(Exercise data Opens)
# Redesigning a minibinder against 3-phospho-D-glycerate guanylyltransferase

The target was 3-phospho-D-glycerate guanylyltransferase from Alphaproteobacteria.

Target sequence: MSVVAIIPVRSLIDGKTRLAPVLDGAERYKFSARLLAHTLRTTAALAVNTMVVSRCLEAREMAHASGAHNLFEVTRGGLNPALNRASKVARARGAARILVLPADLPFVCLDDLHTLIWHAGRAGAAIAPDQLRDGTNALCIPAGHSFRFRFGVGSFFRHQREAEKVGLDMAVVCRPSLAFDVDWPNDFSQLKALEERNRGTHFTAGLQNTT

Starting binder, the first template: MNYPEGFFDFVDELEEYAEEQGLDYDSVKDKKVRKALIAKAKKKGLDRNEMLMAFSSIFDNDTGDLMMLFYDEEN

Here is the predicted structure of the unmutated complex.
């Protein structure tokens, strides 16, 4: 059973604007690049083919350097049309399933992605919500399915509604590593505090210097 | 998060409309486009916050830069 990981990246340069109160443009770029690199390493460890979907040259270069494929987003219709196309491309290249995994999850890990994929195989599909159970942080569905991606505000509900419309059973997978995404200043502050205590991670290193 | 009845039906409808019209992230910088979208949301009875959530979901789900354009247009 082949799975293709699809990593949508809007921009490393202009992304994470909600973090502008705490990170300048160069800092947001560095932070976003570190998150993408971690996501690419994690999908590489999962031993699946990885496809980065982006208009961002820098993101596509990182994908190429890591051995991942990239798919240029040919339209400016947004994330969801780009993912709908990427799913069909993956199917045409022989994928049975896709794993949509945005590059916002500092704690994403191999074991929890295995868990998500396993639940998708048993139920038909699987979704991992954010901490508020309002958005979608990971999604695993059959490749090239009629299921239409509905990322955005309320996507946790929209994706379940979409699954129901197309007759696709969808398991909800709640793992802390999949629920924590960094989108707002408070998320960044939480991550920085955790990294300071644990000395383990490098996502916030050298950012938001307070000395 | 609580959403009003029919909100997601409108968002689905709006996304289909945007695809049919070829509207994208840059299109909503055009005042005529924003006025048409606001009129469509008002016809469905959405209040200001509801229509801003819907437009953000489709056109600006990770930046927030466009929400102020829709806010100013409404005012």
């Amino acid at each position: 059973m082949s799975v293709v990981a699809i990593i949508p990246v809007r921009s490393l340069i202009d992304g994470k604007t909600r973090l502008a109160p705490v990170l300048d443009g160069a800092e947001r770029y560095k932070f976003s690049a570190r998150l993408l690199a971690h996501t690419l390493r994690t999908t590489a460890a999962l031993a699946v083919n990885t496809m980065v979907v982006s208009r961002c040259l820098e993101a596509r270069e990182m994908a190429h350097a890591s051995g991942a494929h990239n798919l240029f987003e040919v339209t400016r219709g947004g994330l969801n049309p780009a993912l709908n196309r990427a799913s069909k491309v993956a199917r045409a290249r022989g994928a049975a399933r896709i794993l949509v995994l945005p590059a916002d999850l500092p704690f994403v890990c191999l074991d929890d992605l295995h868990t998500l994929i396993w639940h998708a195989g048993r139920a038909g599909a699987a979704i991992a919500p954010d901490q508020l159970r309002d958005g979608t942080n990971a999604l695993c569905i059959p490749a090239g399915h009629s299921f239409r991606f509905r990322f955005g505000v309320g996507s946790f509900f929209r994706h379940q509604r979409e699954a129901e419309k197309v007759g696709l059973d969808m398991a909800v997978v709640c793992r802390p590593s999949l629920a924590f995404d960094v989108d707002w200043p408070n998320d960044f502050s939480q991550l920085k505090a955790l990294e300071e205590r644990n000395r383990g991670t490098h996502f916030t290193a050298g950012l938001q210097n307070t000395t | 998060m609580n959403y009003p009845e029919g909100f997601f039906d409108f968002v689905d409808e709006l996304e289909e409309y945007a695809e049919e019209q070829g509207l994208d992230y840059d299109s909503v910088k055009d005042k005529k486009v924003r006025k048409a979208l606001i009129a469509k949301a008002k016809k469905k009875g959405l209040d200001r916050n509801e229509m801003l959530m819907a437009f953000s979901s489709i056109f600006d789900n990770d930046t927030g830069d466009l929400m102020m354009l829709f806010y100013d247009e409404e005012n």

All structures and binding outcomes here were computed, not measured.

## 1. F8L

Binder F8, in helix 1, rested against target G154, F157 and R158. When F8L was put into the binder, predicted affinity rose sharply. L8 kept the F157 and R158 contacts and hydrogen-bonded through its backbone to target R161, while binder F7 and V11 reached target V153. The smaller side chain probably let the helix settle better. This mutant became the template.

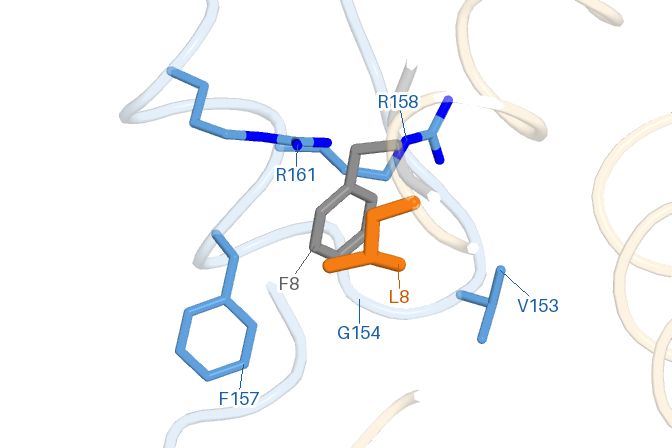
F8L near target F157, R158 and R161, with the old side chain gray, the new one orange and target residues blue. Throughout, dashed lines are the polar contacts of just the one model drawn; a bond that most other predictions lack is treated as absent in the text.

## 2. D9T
(Exercise data Closes)
■ Task: Return from the data every line that holds "template".

■ Exercise result:
Starting binder, the first template: MNYPEGFFDFVDELEEYAEEQGLDYDSVKDKKVRKALIAKAKKKGLDRNEMLMAFSSIFDNDTGDLMMLFYDEEN
Binder F8, in helix 1, rested against target G154, F157 and R158. When F8L was put into the binder, predicted affinity rose sharply. L8 kept the F157 and R158 contacts and hydrogen-bonded through its backbone to target R161, while binder F7 and V11 reached target V153. The smaller side chain probably let the helix settle better. This mutant became the template.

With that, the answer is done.